Journalist Jonathan Capehart describes being brought to tears at the end of his podcast with author Robin DiAngelo (White Fragility) when she turns to apologize to him: “I’m going to look at you, Jonathan, in the eyes and say, on behalf of my people, I apologize.” Capehart then eloquently, heart wrenchingly gives a brief summary of life in his skin.
I’ve seen white women clutch their purses and watched white men tap their back pockets to see if their wallets are still there. I’ve sat alone on a packed rush-hour commuter train back to the suburbs. I’ve had people assume I work at the store/restaurant/hotel I was in. I’ve had my space invaded because I’m not really seen by white people. I’ve been followed in stores because I’m seen as a thief or a threat. I’ve been mistaken for someone else black who looks nothing like me. I’ve had my experiences discounted or dismissed. I’ve watched others rise to positions I know I could do better. I fear leaving home for any duration of time without my driver’s license, health insurance card and a Washington Post business card with my husband’s phone number on it just in case I have a run-in with law enforcement or a stranger who calls the police. And I feel unsafe in my own country because the president of the United States delights in pouring gasoline on America’s four-century-old fire.

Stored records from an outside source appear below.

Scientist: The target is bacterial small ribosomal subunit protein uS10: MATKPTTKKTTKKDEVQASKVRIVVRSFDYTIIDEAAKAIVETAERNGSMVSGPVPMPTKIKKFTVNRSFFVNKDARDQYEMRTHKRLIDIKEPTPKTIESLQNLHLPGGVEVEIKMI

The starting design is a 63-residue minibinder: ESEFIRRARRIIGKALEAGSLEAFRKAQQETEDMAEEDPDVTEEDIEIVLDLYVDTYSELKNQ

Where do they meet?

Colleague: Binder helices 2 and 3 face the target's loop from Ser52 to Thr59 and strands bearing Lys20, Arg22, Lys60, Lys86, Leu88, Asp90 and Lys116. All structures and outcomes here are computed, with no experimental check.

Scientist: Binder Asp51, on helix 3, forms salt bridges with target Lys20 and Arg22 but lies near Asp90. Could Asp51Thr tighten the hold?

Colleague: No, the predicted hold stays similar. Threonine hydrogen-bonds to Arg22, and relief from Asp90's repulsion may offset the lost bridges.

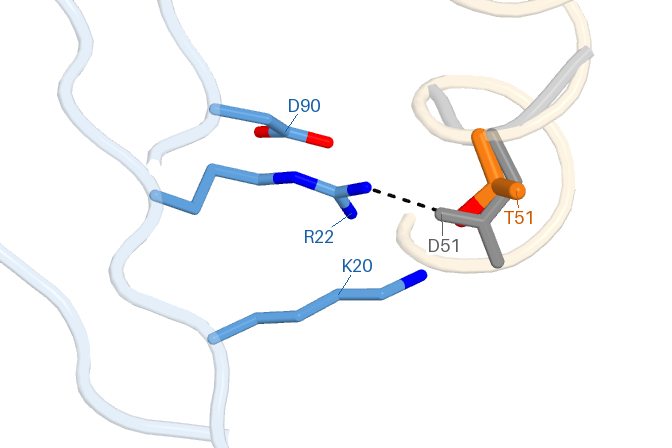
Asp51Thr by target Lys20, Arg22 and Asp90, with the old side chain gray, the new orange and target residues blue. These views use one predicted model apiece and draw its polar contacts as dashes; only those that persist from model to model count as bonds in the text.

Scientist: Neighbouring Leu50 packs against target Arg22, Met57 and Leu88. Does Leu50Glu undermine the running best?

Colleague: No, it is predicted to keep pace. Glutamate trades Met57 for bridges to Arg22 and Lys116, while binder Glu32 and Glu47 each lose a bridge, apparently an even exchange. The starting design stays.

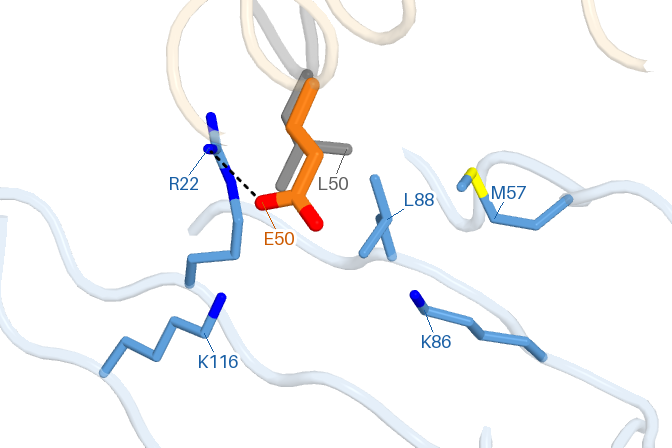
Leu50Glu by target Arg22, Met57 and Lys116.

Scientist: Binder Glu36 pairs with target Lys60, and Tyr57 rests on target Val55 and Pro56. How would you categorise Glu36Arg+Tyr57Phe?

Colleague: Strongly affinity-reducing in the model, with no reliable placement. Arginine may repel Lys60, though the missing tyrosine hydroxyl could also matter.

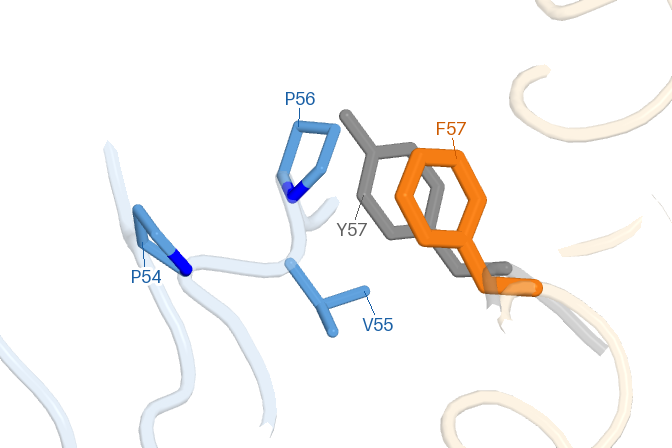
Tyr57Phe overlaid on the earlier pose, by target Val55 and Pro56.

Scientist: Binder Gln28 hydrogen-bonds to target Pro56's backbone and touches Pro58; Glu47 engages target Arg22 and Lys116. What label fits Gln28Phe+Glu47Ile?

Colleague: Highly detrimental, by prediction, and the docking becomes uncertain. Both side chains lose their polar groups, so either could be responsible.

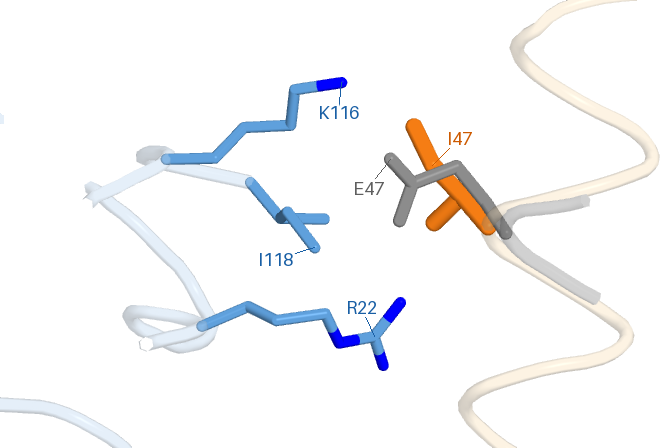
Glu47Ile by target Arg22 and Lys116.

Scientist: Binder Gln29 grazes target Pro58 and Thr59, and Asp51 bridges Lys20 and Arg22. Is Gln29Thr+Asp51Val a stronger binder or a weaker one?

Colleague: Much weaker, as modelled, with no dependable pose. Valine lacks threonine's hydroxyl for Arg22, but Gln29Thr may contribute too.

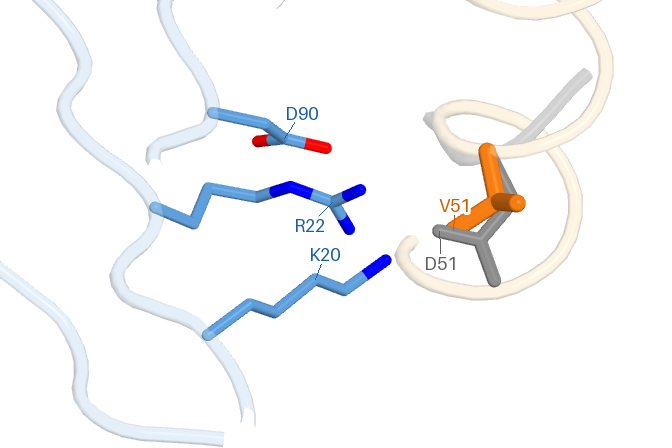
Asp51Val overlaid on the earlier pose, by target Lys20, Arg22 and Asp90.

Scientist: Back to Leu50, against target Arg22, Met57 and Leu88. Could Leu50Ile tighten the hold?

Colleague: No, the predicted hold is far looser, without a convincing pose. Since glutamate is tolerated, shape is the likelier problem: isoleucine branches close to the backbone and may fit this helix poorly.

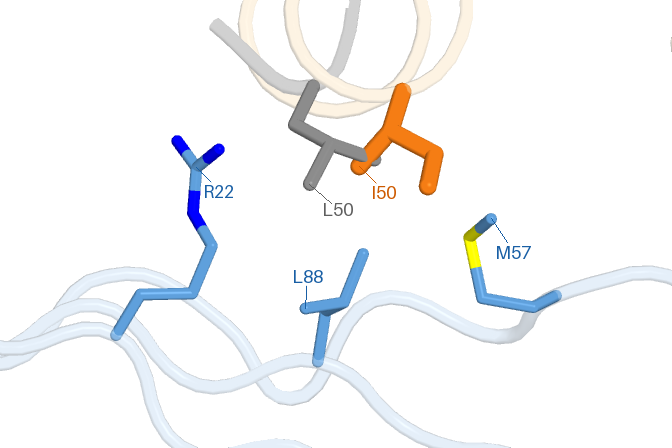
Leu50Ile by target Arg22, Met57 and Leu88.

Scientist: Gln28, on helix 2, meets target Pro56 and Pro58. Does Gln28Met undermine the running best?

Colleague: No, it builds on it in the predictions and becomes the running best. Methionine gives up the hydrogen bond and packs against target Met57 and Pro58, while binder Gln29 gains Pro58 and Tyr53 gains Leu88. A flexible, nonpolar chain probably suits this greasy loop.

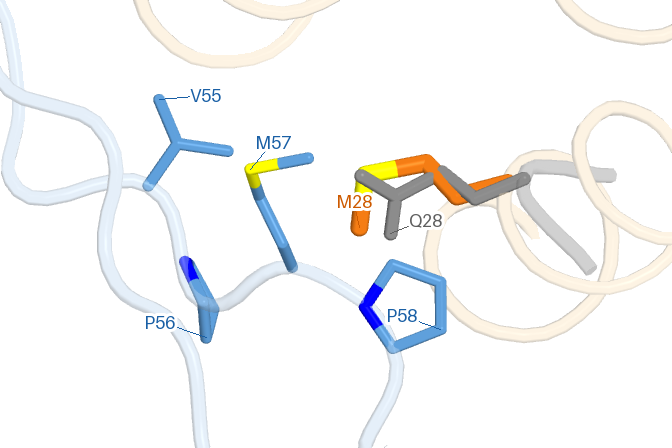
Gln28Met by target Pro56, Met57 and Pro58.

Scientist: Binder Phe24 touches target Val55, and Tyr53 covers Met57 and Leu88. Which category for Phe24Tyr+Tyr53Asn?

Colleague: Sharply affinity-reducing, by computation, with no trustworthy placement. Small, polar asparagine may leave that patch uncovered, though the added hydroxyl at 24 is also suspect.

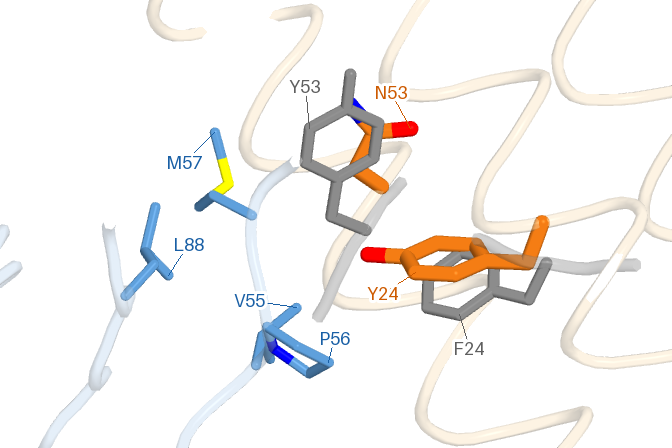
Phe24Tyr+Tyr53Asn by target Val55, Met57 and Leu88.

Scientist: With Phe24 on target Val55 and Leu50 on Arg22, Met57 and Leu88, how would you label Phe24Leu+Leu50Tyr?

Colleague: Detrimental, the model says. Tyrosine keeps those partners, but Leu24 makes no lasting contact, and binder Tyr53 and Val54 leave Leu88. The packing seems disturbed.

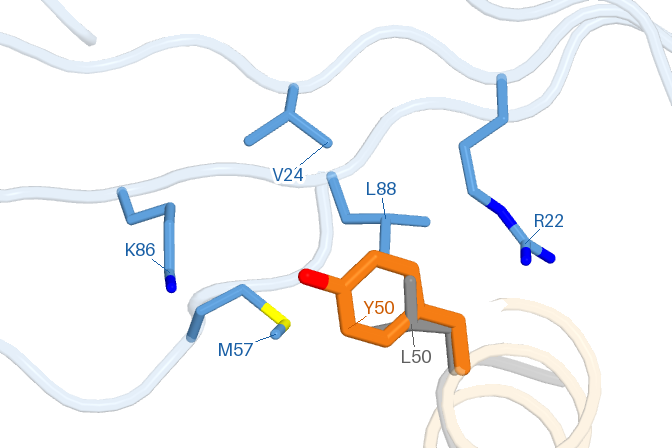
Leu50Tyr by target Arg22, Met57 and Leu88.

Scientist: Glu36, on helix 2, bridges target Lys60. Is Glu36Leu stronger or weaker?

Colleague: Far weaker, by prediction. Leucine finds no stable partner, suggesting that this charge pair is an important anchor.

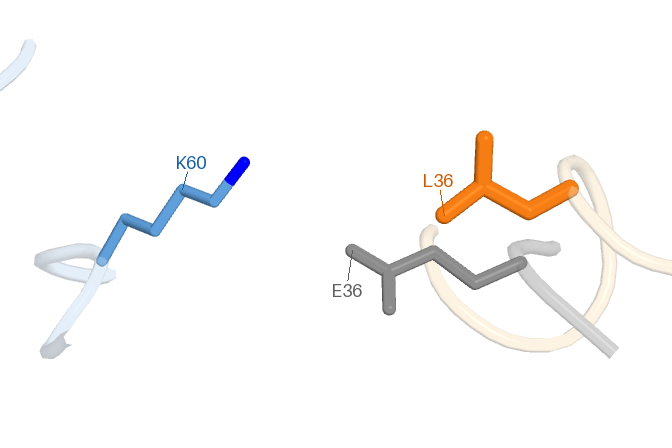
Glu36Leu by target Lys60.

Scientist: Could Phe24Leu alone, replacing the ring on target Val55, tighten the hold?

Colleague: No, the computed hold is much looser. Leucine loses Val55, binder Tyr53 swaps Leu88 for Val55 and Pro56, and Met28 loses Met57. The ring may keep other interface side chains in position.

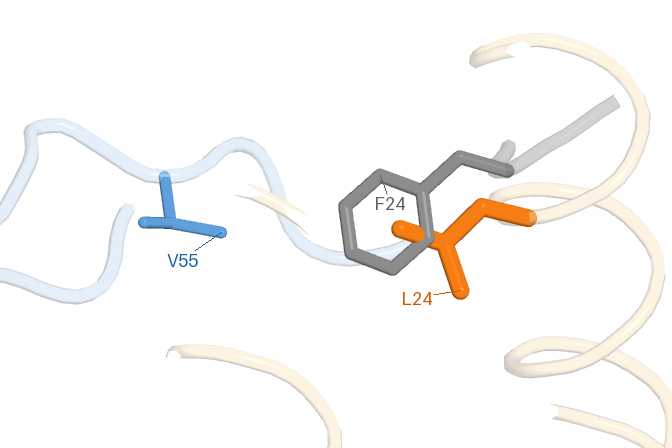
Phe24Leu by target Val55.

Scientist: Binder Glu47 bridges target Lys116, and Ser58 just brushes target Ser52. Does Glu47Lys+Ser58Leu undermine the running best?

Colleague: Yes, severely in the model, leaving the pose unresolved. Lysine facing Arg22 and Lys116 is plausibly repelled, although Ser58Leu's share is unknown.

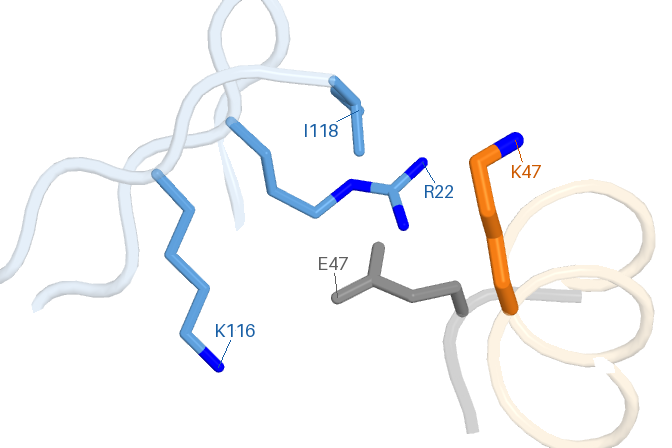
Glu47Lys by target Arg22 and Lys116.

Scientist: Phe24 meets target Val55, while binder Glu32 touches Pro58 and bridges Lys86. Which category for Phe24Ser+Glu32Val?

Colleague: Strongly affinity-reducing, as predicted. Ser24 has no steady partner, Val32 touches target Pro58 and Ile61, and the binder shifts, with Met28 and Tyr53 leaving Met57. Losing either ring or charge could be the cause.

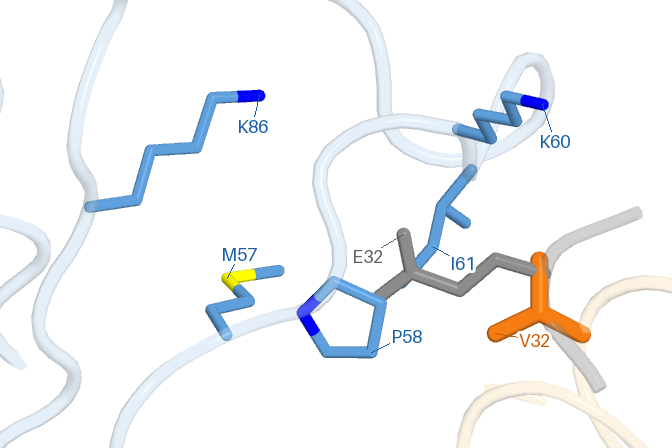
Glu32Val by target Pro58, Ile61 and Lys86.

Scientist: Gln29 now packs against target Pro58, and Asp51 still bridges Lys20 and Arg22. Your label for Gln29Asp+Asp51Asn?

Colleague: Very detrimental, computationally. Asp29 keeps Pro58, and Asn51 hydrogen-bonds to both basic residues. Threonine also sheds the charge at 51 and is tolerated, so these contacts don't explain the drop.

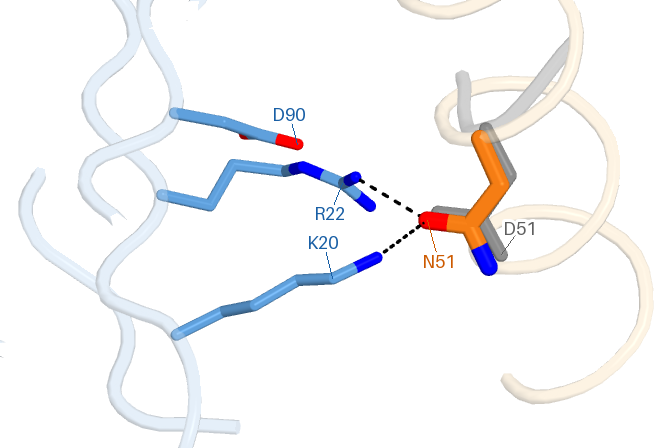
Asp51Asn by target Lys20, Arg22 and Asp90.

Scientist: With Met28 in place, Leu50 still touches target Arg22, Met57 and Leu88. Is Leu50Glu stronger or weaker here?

Jonathan Capehart, “Dear white people, please read ‘White Fragility’,” The Washington Post
In his last breaths George Floyd called for his mother, who had died nearly two years before. I have wondered if at this terrible moment, with his breath being cut off, on the verge of death did he see her, his mother, for surely she was there with him. As any mother of any color would, I believe, I know she was. In a sea of misery, believing that offers a filament of comfort, a sense of something better in the face of evil.
Back to Wesley Morris doubled over his sink. On top of the roiling emotions of the past weeks, he was triggered by a song, and not just any song. In a sweet disclaimer for his own mother, whom he excuses for not being on the Patti LaBelle bandwagon, he gives it up for the singer and her supersonic hair and a live version of “If You Don’t Know Me By Now.” Listen and be moved.
The stone truth. Grace is only available through suffering. Suffering, theologian Paul Tillich wrote, reminds you you’re not who you thought you were, it drags you deeper into yourself, it carves into the basement of your soul to reveal a new cavity, then it finds the floor in that one and carves deeper still. A state of grace is not achieved through meditation or prayer, no, that particular moment of terrible, amazing awakening comes only in suffering, suffering what you’d avoid at any cost if you could, and suffering it while traversing the darkest of nights.
Right now, individually, communally, nationally, it seems like many of us may be waking up, and in the labor of opening our eyes we just may have access to a transcendent moment of grace. However some leaders are or are not responding to it, the proof is there, we can see it with our eyes, hear it with our ears; we can feel it in our hearts, down into our souls. Amazing grace. I once was blind, but now I see, was lost, but now am found.